▶ _Items listed in a dataset_
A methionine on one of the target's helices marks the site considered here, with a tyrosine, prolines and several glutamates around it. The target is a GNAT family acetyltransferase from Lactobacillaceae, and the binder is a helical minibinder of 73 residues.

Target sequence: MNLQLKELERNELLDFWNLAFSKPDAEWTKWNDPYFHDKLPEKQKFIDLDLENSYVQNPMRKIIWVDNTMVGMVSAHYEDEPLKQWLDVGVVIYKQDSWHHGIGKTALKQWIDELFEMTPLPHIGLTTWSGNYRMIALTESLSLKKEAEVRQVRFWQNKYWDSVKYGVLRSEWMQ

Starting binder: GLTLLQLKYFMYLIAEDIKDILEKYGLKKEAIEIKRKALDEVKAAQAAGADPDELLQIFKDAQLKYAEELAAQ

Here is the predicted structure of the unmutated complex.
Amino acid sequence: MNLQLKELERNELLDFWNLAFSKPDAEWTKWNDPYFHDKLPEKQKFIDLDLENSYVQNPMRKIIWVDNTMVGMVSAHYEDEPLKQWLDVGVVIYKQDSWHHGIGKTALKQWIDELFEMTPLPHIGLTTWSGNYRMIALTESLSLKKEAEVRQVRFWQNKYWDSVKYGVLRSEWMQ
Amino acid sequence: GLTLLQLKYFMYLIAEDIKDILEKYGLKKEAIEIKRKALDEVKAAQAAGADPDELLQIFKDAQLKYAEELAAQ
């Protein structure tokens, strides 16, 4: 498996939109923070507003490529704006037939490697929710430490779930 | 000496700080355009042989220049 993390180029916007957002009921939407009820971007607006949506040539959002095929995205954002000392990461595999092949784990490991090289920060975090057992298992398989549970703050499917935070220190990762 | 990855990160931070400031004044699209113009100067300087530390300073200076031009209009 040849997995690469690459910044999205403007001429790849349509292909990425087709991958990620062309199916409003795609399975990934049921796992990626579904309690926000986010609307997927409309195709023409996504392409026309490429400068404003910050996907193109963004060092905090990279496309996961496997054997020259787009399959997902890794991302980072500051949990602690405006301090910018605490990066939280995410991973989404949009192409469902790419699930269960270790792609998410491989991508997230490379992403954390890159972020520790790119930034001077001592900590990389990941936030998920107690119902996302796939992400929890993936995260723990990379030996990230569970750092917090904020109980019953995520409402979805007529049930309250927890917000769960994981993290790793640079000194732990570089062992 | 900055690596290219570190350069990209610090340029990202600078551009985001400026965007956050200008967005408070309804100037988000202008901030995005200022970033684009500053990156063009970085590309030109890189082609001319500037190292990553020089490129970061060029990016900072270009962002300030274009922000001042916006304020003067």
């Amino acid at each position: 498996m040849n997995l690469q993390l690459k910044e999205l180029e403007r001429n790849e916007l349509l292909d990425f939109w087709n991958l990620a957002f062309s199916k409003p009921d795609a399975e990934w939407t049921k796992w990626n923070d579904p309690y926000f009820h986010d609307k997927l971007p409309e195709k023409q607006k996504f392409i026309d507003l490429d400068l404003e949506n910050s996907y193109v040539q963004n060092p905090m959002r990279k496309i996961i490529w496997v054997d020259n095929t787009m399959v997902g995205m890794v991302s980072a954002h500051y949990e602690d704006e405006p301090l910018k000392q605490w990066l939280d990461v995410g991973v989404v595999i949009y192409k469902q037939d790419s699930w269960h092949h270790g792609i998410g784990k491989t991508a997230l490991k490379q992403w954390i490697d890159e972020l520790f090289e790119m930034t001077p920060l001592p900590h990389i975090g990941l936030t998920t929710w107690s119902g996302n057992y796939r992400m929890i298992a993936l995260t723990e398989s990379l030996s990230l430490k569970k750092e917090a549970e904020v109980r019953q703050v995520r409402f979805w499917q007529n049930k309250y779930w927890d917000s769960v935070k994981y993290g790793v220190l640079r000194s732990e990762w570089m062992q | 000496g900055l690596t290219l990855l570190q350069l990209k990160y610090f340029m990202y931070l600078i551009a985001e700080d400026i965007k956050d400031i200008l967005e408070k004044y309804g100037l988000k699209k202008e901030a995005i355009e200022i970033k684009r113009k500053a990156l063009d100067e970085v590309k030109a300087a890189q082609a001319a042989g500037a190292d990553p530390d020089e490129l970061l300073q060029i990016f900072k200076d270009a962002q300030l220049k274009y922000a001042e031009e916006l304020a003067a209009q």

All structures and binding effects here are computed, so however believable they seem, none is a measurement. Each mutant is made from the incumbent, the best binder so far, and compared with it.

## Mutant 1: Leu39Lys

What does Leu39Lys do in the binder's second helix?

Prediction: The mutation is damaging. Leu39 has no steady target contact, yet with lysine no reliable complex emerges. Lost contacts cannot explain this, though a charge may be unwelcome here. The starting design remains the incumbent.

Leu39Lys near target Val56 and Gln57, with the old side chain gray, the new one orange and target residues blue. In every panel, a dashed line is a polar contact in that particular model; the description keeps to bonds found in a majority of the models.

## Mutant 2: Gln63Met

▶ _ABOUT THIS TASK_
Scan the data for the word "complex" and copy every line where it shows up.

▶ _RESULT_
Here is the predicted structure of the unmutated complex.
Prediction: The mutation is damaging. Leu39 has no steady target contact, yet with lysine no reliable complex emerges. Lost contacts cannot explain this, though a charge may be unwelcome here. The starting design remains the incumbent.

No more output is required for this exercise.